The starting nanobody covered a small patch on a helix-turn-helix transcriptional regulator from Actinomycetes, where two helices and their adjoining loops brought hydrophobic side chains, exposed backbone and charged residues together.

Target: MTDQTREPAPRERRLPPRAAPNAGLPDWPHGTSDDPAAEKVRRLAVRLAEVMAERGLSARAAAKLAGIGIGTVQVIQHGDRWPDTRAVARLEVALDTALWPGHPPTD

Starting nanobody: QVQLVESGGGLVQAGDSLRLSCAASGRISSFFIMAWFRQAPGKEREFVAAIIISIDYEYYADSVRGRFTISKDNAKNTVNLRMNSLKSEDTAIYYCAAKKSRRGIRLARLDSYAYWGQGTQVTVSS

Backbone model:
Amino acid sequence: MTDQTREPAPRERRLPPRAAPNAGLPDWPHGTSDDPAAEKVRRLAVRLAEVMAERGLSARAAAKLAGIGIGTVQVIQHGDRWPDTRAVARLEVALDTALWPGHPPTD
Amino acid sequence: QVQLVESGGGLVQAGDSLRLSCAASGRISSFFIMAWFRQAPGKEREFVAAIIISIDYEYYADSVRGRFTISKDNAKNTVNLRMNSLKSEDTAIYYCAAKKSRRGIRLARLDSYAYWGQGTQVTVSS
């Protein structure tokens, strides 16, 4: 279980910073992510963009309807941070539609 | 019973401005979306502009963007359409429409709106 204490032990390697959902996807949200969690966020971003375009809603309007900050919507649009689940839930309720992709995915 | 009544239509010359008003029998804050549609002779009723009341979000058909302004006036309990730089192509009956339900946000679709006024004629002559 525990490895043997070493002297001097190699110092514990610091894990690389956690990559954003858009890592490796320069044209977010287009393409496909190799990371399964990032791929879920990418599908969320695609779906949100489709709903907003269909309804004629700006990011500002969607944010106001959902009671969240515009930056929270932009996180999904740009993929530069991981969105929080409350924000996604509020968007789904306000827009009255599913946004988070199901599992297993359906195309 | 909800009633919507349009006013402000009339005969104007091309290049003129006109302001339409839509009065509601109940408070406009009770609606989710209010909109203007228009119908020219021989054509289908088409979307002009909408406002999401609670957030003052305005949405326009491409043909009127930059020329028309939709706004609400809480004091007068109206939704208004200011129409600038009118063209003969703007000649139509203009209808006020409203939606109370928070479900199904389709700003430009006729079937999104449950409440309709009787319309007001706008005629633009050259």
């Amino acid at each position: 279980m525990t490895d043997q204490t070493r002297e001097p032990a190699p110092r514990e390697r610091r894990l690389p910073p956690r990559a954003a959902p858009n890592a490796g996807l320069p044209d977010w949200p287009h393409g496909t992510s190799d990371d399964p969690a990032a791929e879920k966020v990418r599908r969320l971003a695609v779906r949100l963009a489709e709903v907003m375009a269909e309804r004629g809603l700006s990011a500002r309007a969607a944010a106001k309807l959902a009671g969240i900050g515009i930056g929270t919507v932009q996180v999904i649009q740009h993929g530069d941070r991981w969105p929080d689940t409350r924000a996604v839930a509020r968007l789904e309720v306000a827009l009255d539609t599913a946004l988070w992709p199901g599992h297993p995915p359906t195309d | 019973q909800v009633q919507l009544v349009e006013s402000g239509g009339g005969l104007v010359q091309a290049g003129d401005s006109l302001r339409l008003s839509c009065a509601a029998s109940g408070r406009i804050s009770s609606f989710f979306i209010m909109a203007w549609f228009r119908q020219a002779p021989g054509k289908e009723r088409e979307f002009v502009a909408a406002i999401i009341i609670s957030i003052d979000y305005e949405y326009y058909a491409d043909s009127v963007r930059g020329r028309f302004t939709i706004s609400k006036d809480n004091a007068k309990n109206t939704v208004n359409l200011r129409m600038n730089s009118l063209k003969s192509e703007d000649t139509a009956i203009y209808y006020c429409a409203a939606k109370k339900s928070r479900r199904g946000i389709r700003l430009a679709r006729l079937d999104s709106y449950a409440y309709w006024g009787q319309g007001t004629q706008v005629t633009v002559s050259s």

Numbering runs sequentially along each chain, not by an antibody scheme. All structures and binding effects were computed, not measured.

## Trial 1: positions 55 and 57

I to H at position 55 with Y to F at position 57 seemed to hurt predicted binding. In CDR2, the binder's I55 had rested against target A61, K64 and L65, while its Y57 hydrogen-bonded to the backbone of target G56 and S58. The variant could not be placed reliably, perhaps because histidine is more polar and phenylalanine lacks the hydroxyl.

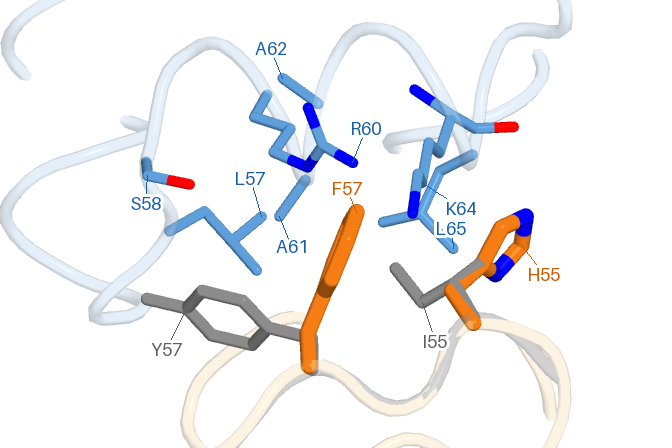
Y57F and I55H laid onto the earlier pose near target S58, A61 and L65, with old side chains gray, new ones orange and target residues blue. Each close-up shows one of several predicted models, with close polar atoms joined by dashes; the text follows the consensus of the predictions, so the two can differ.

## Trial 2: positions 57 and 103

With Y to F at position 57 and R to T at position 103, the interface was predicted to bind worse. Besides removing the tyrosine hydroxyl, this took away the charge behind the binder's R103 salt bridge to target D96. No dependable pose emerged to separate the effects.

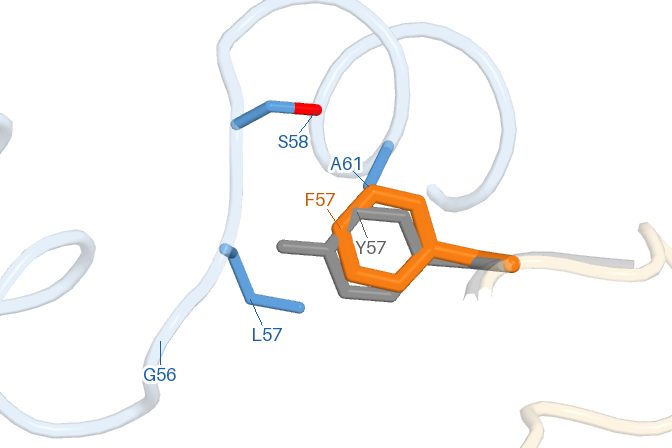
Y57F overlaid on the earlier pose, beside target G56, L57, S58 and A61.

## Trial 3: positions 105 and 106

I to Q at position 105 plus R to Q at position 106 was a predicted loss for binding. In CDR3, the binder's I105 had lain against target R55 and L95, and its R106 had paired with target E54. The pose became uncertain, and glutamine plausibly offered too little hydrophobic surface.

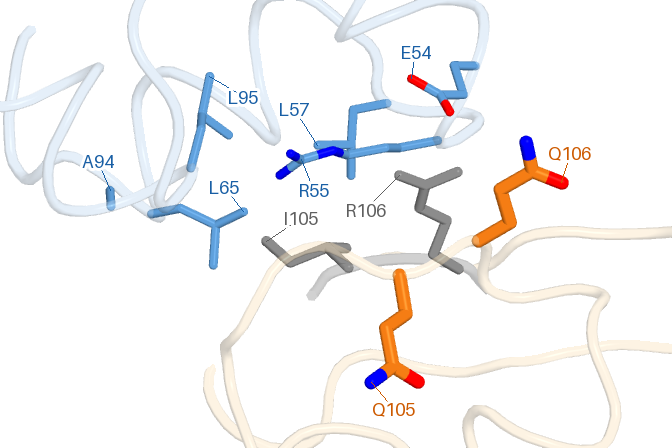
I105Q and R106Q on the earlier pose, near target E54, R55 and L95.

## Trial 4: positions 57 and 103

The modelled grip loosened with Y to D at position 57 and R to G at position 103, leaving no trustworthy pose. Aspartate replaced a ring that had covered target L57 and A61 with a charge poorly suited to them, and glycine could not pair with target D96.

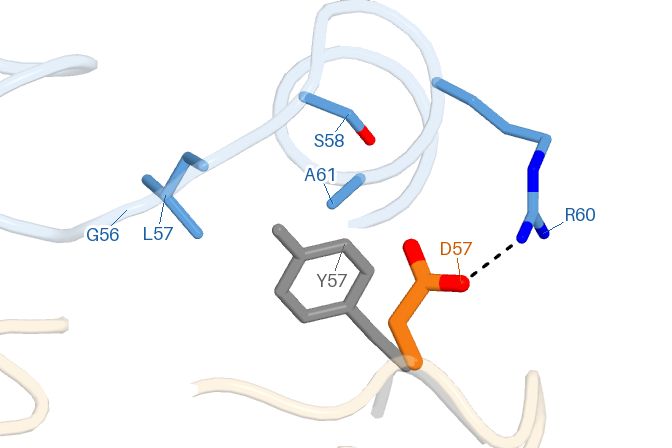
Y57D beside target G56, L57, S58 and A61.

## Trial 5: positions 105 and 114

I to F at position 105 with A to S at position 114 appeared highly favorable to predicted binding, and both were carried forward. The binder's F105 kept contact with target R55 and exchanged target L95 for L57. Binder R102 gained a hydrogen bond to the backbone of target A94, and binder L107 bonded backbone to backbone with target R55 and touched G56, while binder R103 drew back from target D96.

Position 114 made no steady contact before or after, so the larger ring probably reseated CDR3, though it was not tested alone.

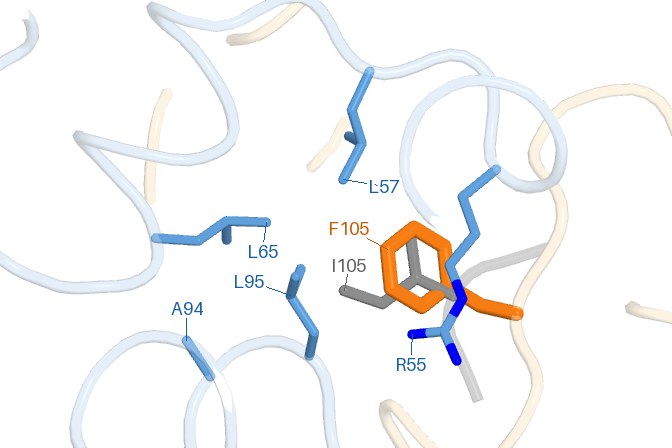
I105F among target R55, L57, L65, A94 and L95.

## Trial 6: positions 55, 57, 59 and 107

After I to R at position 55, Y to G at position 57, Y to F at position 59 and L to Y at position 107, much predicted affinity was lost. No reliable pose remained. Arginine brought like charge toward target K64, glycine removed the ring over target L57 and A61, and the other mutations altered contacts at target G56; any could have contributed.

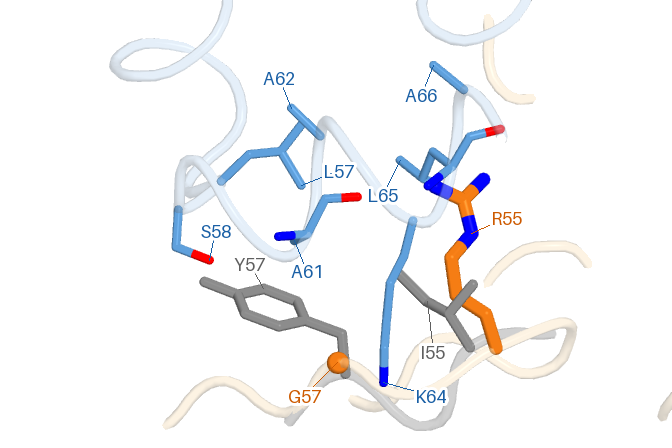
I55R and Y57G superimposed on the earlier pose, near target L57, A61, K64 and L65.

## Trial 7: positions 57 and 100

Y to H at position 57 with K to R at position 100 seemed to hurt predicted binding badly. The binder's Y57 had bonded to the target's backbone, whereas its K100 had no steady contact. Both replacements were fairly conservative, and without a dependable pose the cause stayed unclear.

Directions for this task:
Search the material for the string "nanobody" and return each line that has it.

The completed task:
The starting nanobody covered a small patch on a helix-turn-helix transcriptional regulator from Actinomycetes, where two helices and their adjoining loops brought hydrophobic side chains, exposed backbone and charged residues together.
Starting nanobody: QVQLVESGGGLVQAGDSLRLSCAASGRISSFFIMAWFRQAPGKEREFVAAIIISIDYEYYADSVRGRFTISKDNAKNTVNLRMNSLKSEDTAIYYCAAKKSRRGIRLARLDSYAYWGQGTQVTVSS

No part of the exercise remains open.